## SOURCE RECORDS

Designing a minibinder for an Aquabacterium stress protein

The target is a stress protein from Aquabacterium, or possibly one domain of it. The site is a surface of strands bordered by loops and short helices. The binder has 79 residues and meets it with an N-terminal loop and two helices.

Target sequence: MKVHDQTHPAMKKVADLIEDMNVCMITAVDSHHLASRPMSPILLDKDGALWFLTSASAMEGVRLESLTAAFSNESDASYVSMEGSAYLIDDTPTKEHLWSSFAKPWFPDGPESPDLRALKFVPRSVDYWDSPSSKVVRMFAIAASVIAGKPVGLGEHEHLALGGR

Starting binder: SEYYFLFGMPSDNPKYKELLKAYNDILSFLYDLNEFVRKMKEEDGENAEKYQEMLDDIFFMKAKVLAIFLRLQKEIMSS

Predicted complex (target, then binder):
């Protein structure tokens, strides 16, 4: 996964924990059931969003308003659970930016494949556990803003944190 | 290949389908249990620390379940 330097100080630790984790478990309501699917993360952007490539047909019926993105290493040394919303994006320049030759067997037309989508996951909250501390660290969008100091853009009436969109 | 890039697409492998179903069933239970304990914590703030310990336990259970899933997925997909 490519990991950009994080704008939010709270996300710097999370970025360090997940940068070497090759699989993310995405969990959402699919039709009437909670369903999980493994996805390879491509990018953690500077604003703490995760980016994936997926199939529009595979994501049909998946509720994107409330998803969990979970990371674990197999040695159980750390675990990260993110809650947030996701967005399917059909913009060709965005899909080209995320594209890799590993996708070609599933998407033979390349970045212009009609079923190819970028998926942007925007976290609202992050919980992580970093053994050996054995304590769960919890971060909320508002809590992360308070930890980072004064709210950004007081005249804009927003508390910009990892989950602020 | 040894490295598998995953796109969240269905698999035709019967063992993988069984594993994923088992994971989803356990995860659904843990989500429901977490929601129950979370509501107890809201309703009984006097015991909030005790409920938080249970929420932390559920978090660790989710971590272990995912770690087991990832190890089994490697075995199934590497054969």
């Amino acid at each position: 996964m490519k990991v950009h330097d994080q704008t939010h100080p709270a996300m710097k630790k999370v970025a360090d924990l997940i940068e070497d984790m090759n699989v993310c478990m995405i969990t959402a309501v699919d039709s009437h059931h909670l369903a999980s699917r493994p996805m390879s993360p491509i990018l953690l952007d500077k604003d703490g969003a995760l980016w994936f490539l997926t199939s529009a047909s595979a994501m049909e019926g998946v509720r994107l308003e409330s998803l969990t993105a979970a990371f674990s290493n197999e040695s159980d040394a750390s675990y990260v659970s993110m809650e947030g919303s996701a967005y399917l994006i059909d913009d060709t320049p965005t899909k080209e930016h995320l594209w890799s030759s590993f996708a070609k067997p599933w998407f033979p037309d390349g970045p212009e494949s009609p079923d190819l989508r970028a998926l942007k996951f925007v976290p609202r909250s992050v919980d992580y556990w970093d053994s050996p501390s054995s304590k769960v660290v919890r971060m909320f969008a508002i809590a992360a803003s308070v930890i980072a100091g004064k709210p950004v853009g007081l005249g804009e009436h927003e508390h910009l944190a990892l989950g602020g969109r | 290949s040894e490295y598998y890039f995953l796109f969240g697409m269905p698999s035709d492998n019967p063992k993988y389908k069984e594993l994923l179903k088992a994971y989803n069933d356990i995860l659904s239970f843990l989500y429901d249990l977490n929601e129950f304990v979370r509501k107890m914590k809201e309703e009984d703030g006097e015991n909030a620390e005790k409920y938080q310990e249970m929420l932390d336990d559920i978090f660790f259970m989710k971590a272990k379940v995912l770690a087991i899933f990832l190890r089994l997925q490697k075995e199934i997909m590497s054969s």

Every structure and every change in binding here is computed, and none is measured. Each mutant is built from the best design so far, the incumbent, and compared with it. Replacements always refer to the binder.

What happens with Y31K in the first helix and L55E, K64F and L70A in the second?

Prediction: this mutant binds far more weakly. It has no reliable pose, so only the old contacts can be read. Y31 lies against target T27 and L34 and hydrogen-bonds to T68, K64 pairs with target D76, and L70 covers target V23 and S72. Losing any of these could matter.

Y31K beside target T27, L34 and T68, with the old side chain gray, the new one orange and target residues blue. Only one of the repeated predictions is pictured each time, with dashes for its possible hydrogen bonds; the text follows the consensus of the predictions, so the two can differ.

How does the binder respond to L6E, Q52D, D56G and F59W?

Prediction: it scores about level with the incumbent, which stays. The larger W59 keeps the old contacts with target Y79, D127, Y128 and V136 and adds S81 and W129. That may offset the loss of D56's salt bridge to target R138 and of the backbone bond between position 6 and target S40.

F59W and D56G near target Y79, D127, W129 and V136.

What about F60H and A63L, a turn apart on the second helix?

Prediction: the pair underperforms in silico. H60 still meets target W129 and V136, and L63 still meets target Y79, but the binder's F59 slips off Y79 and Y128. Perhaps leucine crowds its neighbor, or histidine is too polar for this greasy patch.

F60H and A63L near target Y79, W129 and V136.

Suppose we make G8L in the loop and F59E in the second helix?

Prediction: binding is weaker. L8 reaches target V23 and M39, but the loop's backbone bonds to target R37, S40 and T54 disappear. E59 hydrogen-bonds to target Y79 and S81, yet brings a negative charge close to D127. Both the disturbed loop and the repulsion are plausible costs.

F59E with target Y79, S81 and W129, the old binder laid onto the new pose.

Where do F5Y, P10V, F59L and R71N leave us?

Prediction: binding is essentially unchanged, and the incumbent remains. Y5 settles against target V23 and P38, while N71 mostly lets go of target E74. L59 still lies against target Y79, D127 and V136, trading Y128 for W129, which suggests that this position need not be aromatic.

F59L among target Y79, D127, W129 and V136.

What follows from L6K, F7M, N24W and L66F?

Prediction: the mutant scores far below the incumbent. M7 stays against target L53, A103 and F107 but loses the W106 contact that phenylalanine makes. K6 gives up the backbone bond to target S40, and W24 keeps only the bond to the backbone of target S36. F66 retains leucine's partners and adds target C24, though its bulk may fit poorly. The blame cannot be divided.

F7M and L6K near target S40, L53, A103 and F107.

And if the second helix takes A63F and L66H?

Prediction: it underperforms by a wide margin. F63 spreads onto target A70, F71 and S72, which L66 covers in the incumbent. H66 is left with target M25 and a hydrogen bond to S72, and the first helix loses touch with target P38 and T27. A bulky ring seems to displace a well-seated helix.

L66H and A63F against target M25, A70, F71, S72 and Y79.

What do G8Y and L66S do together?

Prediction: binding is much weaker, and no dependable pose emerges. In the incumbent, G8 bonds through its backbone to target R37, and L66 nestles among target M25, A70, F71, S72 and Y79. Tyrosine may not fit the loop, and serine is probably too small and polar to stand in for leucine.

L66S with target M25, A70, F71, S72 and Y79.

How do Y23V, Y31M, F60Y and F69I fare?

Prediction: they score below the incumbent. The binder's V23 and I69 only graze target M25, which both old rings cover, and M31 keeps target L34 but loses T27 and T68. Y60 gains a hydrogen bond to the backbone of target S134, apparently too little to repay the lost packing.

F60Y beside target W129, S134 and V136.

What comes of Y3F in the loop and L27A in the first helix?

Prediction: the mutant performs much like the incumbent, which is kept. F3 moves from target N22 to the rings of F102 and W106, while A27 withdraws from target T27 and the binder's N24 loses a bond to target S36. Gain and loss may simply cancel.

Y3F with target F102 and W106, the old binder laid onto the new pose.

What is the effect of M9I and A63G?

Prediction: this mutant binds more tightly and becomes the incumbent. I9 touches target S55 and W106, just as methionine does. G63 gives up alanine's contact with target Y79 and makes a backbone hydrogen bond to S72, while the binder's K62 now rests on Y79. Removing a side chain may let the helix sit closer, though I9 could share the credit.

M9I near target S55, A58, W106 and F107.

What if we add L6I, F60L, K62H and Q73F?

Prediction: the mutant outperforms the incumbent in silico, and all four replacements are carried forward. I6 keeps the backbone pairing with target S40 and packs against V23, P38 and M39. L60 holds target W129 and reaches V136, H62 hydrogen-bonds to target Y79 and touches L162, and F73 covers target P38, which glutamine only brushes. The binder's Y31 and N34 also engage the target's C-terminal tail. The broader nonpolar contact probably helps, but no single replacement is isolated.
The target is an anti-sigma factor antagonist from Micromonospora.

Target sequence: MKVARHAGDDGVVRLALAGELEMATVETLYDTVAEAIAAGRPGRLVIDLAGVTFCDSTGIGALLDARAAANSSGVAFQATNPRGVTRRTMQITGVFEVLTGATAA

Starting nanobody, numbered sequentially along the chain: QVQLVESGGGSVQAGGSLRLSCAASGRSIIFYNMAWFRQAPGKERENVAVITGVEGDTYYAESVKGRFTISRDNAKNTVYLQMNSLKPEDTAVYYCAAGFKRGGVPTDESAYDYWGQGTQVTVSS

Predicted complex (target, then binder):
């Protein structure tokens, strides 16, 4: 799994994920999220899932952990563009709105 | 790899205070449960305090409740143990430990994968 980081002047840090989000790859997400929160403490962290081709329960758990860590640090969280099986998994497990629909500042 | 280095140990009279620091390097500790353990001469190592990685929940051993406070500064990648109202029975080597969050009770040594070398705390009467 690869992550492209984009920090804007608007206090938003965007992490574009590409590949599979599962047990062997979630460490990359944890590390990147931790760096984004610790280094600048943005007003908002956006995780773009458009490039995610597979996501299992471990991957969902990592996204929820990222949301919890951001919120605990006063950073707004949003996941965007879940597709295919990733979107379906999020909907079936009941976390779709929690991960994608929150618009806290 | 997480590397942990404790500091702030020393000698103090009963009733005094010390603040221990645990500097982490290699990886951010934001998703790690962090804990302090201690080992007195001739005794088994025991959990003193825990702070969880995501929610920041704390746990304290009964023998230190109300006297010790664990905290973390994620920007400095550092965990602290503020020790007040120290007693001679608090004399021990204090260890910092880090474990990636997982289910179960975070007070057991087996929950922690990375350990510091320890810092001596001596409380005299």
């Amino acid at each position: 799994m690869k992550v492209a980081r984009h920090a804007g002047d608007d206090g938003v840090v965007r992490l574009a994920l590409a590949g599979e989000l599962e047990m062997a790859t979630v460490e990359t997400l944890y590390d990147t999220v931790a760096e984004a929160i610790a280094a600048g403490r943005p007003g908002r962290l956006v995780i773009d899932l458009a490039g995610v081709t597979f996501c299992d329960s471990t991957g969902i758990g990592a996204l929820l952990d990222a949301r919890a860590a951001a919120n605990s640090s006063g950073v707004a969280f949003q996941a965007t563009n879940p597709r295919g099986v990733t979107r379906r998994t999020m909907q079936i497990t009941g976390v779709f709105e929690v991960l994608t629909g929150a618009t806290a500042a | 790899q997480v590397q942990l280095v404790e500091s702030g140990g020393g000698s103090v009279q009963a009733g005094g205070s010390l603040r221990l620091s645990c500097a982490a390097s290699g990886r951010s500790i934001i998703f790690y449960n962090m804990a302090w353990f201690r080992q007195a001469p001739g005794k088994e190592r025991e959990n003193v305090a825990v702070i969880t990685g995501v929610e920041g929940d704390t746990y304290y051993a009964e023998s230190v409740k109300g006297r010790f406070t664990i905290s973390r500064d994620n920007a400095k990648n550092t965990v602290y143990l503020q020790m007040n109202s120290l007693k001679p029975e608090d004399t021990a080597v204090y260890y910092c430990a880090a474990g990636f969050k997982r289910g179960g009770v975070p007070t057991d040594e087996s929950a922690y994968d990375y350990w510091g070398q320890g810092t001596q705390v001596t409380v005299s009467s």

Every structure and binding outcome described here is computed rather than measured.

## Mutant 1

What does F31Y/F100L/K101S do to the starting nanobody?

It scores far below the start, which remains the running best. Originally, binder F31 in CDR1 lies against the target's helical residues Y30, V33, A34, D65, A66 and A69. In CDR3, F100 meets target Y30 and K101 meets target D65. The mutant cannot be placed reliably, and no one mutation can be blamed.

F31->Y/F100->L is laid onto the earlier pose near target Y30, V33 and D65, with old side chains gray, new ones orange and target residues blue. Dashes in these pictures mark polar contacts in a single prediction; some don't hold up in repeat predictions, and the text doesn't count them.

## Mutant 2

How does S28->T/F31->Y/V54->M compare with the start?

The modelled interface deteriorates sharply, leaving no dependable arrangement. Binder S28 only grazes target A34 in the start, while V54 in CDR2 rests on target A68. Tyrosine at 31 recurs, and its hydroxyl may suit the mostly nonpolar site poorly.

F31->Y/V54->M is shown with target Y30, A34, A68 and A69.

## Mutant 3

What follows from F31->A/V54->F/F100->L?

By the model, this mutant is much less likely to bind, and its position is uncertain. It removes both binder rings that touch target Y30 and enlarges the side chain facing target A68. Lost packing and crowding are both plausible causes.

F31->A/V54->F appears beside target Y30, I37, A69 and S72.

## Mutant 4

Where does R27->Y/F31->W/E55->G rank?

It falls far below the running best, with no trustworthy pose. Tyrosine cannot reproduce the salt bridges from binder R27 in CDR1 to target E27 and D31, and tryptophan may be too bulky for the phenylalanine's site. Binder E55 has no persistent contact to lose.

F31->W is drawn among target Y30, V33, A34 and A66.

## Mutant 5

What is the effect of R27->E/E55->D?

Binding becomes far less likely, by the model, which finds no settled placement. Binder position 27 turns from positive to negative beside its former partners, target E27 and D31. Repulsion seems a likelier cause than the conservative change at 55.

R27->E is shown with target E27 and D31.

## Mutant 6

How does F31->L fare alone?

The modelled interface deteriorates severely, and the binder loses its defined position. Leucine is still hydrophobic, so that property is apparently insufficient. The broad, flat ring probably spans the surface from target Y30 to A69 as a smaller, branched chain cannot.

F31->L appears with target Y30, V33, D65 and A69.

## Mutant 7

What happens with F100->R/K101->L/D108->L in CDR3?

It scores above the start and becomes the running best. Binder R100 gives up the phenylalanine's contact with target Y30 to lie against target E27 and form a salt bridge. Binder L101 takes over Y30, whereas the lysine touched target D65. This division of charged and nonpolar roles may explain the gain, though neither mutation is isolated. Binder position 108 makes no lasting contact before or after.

## WHAT TO DO
From the entries above, extract only the lines running from the one containing "How do Y23V, Y31M, F60Y and F69I fare?" through the one containing "What is the effect of M9I and A63G?", inclusive.

## ANSWER SECTION
How do Y23V, Y31M, F60Y and F69I fare?

Prediction: they score below the incumbent. The binder's V23 and I69 only graze target M25, which both old rings cover, and M31 keeps target L34 but loses T27 and T68. Y60 gains a hydrogen bond to the backbone of target S134, apparently too little to repay the lost packing.

F60Y beside target W129, S134 and V136.

What comes of Y3F in the loop and L27A in the first helix?

Prediction: the mutant performs much like the incumbent, which is kept. F3 moves from target N22 to the rings of F102 and W106, while A27 withdraws from target T27 and the binder's N24 loses a bond to target S36. Gain and loss may simply cancel.

Y3F with target F102 and W106, the old binder laid onto the new pose.

What is the effect of M9I and A63G?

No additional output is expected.